Justin had been listening from across the room. "Build a registry."
The registry lived in the Go codebase, because Go was where the clients lived—the writers, the things that produced turns. Each type definition was a Go struct annotated with numeric field tags. Field 1: content, string. Field 2: role, string. Field 3: timestamp, int64. Field 4: tool_calls, array. The numbers were permanent. Once assigned, a field tag number could never be reused. Like protocol buffer field numbers, they were immutable contracts.
Jay wrote the first type definitions in an afternoon. Twenty turn types, covering every payload shape the agents currently produced: conversation messages, tool calls, tool results, error reports, system prompts, structured outputs.
The registry bundle was a JSON file generated from these Go definitions. It contained every type, every field, every tag number, every data type. The bundle was published to the Rust server, which loaded it on startup and used it for Msgpack-to-JSON projection. The same bundle was published to the React UI, which used it to generate TypeScript interfaces.
"One file," Navan said, holding up the registry bundle. "This one file defines the contract between three languages. Go writes it. Rust reads it for projection. TypeScript reads it for rendering. If a field exists in the registry, it exists everywhere. If it doesn't, it doesn't."

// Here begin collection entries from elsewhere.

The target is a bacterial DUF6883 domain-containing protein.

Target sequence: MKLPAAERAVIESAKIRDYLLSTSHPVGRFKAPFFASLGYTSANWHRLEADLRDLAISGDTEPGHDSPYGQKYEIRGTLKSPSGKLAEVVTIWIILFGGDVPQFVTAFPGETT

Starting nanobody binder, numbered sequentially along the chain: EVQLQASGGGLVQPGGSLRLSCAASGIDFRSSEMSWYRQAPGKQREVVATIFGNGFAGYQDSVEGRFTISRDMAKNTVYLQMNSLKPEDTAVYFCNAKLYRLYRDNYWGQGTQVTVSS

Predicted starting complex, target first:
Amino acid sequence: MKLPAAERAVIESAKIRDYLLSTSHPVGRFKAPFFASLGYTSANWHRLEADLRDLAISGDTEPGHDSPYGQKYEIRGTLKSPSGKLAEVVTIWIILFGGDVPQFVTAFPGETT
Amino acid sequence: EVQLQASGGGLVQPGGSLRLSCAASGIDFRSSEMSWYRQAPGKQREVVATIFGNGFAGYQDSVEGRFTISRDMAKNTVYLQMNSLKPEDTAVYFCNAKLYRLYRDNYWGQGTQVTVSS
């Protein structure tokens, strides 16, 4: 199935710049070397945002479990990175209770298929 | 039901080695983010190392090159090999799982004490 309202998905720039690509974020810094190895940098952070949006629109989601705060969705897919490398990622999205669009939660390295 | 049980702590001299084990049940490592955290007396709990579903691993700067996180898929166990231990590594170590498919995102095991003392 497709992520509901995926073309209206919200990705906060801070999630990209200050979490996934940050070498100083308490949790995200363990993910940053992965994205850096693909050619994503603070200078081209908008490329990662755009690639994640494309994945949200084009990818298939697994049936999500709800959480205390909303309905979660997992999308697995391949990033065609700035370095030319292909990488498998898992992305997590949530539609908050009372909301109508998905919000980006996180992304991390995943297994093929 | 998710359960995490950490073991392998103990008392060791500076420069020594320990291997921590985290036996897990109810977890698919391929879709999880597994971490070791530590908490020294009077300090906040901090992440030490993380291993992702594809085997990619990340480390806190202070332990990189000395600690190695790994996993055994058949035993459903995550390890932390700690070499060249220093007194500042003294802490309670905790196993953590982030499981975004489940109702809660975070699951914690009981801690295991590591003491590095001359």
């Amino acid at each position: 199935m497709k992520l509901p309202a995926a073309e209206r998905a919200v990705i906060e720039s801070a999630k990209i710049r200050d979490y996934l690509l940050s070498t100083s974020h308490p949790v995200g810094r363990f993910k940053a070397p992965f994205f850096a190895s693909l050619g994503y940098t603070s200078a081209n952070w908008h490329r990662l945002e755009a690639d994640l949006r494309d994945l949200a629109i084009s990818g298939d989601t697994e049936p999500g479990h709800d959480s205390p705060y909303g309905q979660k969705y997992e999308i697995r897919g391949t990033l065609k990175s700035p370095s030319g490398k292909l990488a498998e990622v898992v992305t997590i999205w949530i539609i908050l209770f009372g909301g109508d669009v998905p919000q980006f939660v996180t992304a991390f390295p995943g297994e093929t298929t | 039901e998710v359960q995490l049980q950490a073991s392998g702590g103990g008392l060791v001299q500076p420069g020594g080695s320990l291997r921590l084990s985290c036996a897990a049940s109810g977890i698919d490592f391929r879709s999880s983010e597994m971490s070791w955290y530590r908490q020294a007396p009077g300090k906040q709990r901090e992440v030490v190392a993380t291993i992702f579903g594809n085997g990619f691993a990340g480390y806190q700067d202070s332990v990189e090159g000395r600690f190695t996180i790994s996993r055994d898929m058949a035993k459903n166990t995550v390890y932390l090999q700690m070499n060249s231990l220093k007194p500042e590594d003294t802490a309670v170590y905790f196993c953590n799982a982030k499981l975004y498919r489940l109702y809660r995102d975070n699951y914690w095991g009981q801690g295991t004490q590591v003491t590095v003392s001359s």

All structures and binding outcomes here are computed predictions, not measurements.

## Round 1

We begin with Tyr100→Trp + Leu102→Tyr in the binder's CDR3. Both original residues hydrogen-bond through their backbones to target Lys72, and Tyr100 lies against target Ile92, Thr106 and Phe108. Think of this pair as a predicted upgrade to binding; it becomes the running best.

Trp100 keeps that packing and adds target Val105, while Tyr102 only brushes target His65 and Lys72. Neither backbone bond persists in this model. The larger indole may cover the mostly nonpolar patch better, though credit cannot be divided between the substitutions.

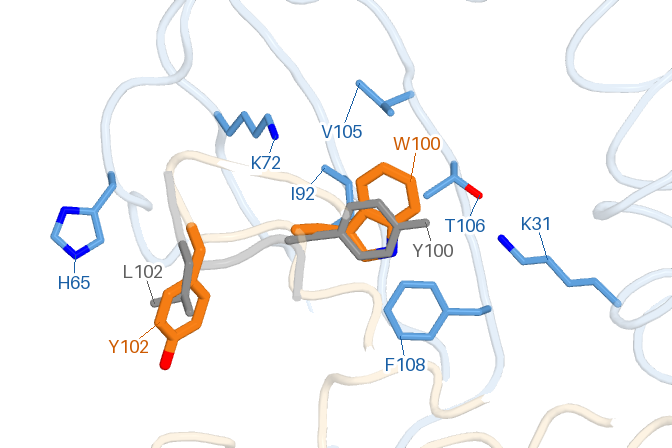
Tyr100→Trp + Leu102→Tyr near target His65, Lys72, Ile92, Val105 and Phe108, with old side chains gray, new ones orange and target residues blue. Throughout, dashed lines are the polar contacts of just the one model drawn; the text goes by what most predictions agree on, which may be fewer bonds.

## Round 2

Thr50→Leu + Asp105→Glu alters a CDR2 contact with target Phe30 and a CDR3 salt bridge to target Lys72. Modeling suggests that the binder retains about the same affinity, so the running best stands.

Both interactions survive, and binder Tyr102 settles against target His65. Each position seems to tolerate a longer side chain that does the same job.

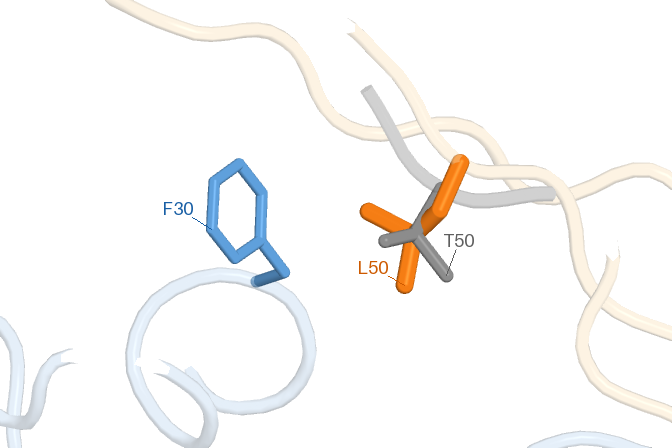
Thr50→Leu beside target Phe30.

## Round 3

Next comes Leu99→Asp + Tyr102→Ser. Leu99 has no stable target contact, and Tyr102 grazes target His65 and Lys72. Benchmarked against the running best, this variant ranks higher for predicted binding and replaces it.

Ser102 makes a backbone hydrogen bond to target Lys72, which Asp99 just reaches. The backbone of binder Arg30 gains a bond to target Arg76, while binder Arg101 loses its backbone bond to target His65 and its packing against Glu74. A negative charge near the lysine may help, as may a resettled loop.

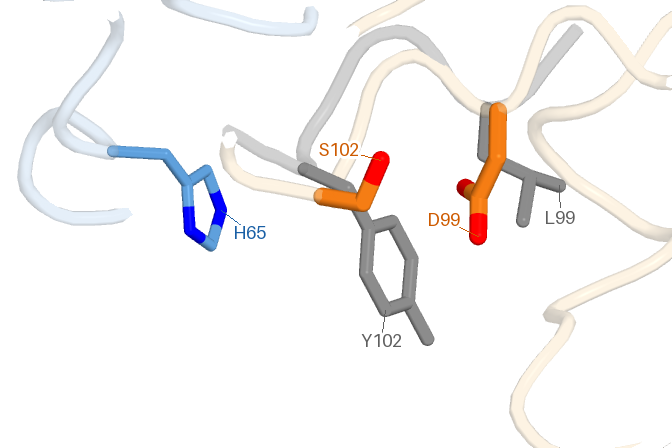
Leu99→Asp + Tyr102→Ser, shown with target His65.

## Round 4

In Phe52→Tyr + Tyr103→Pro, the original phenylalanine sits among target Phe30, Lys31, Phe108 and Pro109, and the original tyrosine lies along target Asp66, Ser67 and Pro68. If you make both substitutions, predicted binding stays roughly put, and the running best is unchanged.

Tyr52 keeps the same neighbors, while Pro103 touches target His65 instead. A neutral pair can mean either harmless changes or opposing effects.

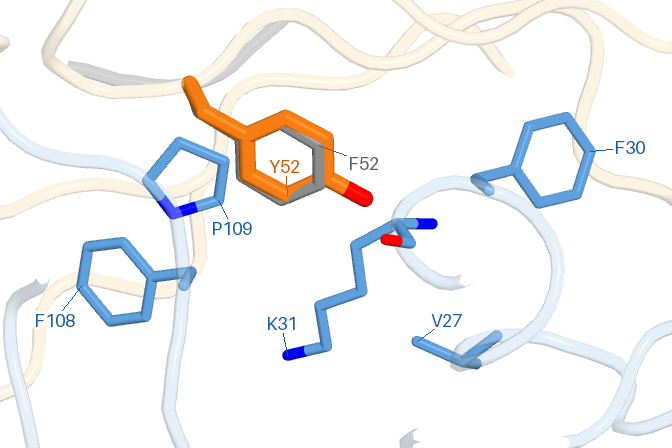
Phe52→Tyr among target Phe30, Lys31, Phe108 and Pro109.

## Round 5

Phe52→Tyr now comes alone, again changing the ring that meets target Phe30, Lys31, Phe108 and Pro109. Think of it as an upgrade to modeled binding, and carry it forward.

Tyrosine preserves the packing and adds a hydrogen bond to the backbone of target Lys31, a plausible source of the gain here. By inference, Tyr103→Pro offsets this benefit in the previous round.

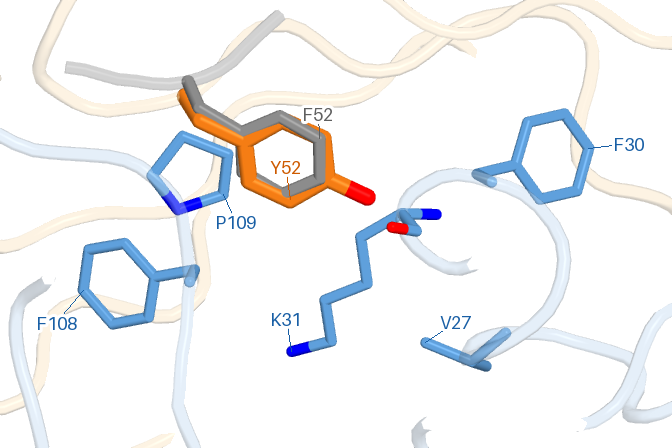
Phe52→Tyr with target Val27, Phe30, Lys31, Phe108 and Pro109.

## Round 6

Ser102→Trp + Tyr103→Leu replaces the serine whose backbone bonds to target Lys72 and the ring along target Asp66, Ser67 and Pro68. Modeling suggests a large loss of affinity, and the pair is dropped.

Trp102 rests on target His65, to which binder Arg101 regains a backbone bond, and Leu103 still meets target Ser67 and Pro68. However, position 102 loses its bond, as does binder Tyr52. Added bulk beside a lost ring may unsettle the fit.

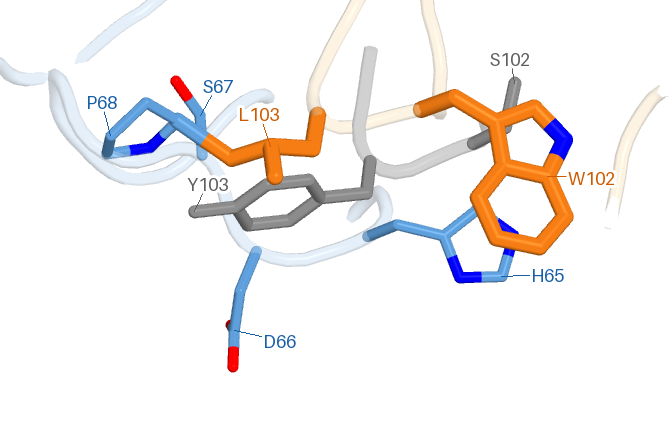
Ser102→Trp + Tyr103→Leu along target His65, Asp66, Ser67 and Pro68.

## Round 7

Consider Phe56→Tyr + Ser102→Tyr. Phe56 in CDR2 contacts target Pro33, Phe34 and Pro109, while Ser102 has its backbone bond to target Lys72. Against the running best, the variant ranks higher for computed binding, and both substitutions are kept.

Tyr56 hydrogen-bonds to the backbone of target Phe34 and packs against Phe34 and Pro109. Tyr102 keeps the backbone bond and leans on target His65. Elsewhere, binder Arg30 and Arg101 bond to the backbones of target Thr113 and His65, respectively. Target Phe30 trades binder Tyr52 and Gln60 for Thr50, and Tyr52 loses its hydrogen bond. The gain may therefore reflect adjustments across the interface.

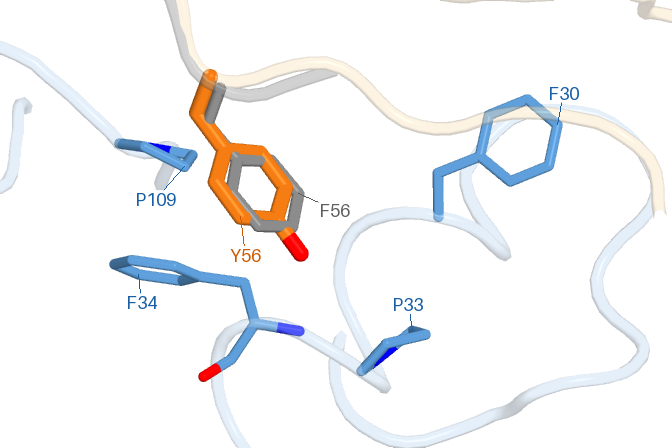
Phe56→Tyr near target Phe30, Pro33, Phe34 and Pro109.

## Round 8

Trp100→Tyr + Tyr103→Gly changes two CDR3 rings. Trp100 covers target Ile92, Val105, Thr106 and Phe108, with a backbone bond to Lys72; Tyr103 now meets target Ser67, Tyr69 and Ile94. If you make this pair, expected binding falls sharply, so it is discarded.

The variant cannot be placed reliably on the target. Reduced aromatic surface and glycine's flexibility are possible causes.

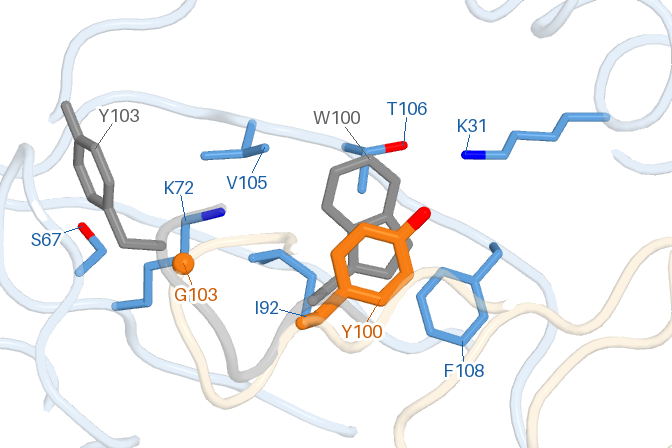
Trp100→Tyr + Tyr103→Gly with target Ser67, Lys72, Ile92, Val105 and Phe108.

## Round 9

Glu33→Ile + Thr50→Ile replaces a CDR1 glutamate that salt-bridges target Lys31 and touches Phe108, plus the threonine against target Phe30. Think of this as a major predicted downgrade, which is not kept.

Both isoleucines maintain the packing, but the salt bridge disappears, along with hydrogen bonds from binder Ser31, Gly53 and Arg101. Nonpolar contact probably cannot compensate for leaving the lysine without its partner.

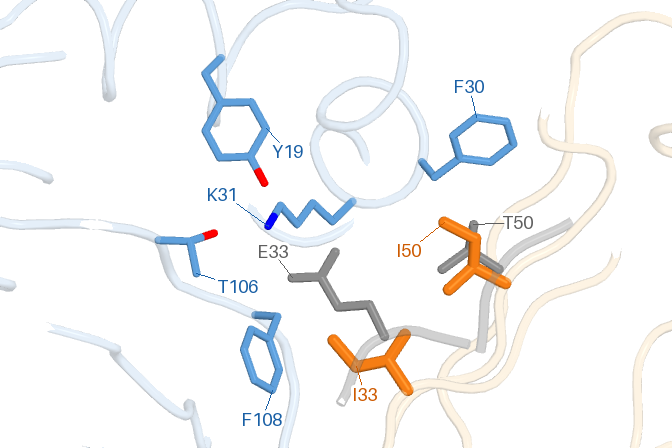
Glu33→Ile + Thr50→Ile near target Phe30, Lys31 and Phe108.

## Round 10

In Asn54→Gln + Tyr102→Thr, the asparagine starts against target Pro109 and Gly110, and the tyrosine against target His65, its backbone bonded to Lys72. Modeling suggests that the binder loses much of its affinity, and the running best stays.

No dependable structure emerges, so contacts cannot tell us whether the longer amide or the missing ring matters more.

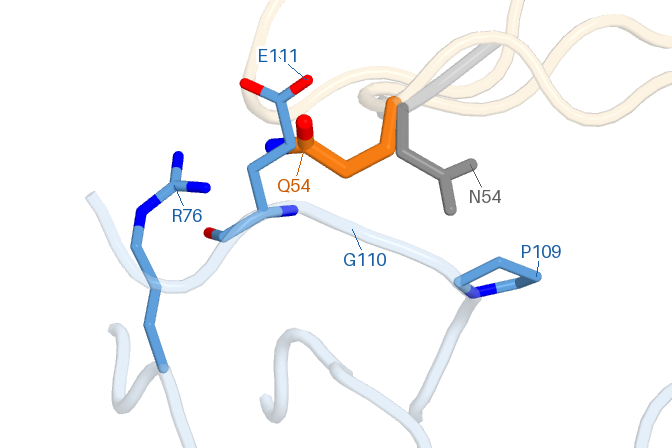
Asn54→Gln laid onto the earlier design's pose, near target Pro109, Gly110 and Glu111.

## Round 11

"And adding a new type?" Justin asked.
"Add the Go struct. Assign the field tags. Regenerate the bundle. Publish to the server and the UI. The Rust projector picks up the new type. The React renderer gets the new TypeScript interface. Two commands, five seconds."
Jay tested it by adding a new turn type: AgentThought. An internal monologue field that agents could use to record their reasoning. He defined the struct in Go, assigned three field tags, regenerated the bundle. The Rust server projected it without modification. Navan's generic renderer displayed it in the UI as a collapsible card.
"Five minutes," Jay said. "From new type to rendered in the browser. Five minutes."
"Without changing a single line of Rust," Navan added.
The registry grew over the following weeks, but it never became complicated. It was a list of types, a list of fields, a list of numbers. The simplest part of the system, and the part that held everything else together.
Immutable field tag numbers are underrated as an API contract mechanism. Once you assign tag 4 to tool_calls, it's tool_calls forever. No migration headaches.